Life’s Work!
Help!

What do managers do for a living?
Help!
Right?

How many of us could call ourselves "professional helpers," meaning that we have studied, like a professional mastering her craft, "helping"?

Not many, I'd judge.

I've got the solution!
Or, rather, Edgar Schein, emeritus Professor of Management at MIT, does.

Ed has been a pioneer in organization and personal change. At it since the 1950s. And now he's written his summa, a 157-page book titled Helping: How to Offer, Give, and Receive Help. Based on tested theory, it is very readable. And practical.

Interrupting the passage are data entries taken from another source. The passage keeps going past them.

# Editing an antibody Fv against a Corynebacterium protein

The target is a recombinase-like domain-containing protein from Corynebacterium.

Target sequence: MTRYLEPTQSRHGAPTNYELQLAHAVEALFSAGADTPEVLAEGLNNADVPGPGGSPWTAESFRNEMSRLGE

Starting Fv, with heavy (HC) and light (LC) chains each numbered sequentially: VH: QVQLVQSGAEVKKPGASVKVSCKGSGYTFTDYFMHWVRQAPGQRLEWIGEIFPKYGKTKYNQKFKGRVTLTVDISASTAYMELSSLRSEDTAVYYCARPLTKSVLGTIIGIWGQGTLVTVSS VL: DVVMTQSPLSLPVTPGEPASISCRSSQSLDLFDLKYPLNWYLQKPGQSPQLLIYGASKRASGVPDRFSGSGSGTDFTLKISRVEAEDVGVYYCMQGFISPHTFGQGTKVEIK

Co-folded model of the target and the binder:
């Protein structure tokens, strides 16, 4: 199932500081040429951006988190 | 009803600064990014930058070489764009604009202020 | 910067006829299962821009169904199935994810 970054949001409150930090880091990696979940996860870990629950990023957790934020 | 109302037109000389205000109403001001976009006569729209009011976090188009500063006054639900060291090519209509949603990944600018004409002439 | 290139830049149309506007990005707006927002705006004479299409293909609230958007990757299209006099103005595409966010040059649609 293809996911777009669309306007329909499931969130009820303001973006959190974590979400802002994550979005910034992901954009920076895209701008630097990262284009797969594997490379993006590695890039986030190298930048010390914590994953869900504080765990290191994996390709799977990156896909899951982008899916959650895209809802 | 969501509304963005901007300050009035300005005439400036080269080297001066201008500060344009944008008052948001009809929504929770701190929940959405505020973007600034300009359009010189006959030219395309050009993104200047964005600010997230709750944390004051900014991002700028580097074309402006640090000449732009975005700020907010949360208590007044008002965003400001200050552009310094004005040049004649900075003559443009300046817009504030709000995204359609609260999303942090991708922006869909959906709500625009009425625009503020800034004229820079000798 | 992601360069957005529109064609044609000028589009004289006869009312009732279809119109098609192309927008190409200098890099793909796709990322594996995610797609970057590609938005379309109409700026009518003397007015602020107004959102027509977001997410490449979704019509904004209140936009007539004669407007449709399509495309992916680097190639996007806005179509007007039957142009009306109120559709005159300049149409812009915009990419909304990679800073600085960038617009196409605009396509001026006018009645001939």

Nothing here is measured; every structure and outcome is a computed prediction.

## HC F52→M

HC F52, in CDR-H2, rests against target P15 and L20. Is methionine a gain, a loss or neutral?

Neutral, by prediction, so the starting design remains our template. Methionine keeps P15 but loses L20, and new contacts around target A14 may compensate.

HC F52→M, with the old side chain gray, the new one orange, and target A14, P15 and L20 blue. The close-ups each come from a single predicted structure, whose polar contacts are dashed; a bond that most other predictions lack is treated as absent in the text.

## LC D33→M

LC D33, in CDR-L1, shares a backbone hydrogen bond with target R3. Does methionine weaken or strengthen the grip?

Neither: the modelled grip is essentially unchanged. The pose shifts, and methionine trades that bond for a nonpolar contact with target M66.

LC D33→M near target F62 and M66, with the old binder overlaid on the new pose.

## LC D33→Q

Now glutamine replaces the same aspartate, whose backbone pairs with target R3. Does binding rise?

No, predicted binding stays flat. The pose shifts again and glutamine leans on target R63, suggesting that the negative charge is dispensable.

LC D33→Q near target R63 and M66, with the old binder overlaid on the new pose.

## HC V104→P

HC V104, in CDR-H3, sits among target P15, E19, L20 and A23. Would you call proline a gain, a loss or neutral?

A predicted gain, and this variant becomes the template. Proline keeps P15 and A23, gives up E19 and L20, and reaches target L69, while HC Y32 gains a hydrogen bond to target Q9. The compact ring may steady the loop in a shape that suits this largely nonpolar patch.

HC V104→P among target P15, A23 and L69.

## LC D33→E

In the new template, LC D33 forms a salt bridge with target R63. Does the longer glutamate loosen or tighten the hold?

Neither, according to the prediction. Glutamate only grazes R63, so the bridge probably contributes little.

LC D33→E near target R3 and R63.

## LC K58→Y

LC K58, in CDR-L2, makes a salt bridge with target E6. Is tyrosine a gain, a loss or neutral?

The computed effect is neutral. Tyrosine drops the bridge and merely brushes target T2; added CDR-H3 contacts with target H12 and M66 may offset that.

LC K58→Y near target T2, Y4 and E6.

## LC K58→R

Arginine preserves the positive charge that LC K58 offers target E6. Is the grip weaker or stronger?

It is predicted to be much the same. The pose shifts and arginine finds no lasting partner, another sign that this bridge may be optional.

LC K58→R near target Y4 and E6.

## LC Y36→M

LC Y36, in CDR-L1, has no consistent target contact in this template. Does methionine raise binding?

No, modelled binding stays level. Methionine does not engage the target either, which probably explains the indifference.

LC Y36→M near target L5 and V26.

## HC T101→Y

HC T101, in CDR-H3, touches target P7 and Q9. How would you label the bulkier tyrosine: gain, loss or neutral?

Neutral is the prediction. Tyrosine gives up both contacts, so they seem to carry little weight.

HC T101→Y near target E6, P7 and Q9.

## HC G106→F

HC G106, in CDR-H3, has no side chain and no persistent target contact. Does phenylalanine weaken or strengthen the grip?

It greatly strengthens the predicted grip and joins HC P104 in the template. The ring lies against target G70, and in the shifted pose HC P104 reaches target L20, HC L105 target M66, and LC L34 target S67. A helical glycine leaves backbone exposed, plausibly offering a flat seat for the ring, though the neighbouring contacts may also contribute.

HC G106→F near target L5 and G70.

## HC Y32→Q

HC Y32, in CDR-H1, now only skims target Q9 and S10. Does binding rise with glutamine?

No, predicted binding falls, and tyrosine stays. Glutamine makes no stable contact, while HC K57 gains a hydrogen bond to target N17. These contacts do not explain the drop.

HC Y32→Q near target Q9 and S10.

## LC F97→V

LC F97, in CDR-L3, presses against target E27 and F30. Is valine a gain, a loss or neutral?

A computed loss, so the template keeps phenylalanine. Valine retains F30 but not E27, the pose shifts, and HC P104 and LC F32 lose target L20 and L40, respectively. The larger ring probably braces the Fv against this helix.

The last chapter consists of "tips" and 7 "principles." E.g.:

"PRINCIPLE 2: Effective Help Occurs When the Helping Relationship Is Perceived to Be Equitable.
"PRINCIPLE 4: Everything You Say or Do Is an Intervention that Determines the Future of the Relationship.
"PRINCIPLE 5: Effective Helping Begins with Pure Inquiry.
"PRINCIPLE 6: It Is the Client Who Owns the Problem."*

*TP: Love the idea that the employee is a Client!! (Words matter!!)

Employee as Client!
"Helping" is what we [leaders] "do" for a living.
STUDY/PRACTICE "helping" as you would neurosurgery.
("Helping" is your neurosurgery!)

Tom Peters posted this on March 24, 2010, in Leadership.